In a real estate sale, the focus is typically on negotiation,signing the deed, and the transfer of ownership. However, there is one element that is often underestimated and can have significant consequences: the issuance of the CFDI (digital invoice).
Far from being a mere administrative formality, the CFDI is a tax obligation whose failure to comply can impact both the seller and the buyer, even after the transaction is completed.
A Recurring Mistake in Practice
The same pattern repeats in many real estate transactions:
- The deed is signed correctly.
- The property is transferred.
- The CFDI is issued late, is incomplete, or is simply not issued at all.
What seems like a minor detail can turn into a significant tax problem.
What are the risks of not issuing it?
The absence of a CFDI has different consequences depending on the parties’ positions:
For the seller:
- Exposure to SAT penalties for not recognized revenue.
- Risk of audits due to tax inconsistencies.
For the buyer:
- Loss of the ability to claim the purchase price as a deduction in future transactions.
- Limitations on tax deductibility.
For companies (especially developers):
- Inability to substantiate expenses before the tax authority.
- Risks regarding corporate and financial structures.
The consequence is not immediate, but it is inevitable when the transaction is reviewed.

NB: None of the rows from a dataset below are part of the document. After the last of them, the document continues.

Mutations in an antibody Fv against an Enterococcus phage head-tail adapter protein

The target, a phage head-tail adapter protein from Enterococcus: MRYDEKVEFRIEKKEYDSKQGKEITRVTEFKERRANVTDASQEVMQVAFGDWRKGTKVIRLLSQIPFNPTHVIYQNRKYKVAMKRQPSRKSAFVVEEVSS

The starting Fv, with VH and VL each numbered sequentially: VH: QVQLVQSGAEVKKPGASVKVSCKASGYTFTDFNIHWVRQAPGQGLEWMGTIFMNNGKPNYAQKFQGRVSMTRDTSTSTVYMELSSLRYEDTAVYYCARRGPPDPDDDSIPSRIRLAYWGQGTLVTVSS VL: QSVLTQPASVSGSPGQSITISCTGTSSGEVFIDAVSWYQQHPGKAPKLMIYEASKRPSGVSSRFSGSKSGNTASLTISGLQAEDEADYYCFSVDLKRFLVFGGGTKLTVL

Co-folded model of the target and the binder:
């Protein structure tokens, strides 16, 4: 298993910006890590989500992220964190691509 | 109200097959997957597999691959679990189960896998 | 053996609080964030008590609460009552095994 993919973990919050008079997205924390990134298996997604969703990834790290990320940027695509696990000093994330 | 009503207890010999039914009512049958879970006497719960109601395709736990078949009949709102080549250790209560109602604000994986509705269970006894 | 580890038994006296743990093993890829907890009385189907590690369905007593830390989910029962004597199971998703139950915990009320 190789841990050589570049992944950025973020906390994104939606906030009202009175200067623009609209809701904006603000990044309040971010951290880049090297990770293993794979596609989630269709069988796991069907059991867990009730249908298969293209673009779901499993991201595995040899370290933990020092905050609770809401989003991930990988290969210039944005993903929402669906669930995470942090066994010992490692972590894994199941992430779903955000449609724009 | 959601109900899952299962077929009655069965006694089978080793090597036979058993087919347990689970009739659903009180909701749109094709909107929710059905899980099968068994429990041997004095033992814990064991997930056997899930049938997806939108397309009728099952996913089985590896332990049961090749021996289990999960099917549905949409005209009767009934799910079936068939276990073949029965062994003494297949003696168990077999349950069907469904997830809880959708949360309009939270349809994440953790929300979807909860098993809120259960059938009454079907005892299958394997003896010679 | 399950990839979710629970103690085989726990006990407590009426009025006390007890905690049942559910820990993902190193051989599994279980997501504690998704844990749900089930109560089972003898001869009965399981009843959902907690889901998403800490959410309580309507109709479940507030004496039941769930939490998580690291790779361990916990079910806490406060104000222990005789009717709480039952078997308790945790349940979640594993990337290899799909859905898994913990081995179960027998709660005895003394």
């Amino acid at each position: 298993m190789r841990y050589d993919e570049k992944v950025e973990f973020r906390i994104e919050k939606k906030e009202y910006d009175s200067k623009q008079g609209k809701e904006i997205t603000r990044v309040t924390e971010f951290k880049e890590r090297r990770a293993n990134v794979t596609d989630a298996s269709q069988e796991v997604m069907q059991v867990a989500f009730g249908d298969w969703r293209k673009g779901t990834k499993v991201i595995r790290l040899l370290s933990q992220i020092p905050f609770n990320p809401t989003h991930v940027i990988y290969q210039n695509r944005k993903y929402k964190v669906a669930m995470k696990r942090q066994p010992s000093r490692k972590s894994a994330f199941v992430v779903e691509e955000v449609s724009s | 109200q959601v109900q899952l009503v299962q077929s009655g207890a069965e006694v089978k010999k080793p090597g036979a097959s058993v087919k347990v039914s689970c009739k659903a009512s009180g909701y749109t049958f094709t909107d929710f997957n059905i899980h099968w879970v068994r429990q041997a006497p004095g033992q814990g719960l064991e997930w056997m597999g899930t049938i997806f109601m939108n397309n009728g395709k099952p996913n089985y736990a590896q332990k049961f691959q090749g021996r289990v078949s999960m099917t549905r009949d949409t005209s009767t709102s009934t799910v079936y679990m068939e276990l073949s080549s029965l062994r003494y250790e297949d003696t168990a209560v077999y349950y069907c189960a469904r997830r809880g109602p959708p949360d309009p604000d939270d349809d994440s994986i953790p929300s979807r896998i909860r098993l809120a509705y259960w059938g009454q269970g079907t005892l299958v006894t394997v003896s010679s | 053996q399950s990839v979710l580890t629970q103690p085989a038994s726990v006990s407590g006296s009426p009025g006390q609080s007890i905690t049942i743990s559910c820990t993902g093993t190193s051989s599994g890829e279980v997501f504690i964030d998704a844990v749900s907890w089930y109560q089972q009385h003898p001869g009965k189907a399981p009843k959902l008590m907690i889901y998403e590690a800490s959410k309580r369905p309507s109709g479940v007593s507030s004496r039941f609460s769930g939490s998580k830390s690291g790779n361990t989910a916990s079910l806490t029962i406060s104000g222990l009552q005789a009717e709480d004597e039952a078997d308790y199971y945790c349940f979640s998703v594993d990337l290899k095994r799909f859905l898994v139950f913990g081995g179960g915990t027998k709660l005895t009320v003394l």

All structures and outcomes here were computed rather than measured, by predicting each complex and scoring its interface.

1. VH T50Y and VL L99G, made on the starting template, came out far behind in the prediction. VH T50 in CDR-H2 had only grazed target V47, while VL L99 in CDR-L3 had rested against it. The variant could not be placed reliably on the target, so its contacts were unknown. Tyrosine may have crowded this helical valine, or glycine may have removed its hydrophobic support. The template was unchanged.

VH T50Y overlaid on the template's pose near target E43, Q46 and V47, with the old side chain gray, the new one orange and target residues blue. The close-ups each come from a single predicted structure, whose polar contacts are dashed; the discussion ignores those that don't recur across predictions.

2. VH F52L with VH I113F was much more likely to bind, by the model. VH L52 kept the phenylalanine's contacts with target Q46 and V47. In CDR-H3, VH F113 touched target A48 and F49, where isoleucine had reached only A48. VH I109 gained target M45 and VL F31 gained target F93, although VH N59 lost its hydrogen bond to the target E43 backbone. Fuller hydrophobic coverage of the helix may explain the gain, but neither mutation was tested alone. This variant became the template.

Proper timing for issuance
Tax legislation is clear on this point:
The CFDI must be issued at the time payment is received and upon signing the deed of sale.
Additionally:
- In transactions with individuals, the notary may be involved in the issuance.
- In transactions with corporations, the obligation falls directly on the seller.
The timing of issuance is not flexible. And that detail is the one most frequently overlooked.
More than a requirement, a structural element of the transaction
The CFDI should not be treated as a final step in the closing process. It must be integrated from the very design of the transaction, particularly in:
- The payment structure.
- The closing timeline.
- Coordination with tax and notary advisors.
Incorporating it from the outset helps avoid contingencies that, in many cases, are not apparent until it is too late.
Legal and tax certainty in every transaction
A well-structured real estate transaction not only complies with legal requirements but also with tax obligations that ensure its validity over time.
At Roqueñí Abogados, we advise sellers, buyers, and developers to ensure that every transaction closes with full legal and tax certainty, integrating strategy from the very beginning of the process.
Because in real estate, the closing doesn’t end with the signing of the deed. It ends when the transaction is legally and fiscally defensible.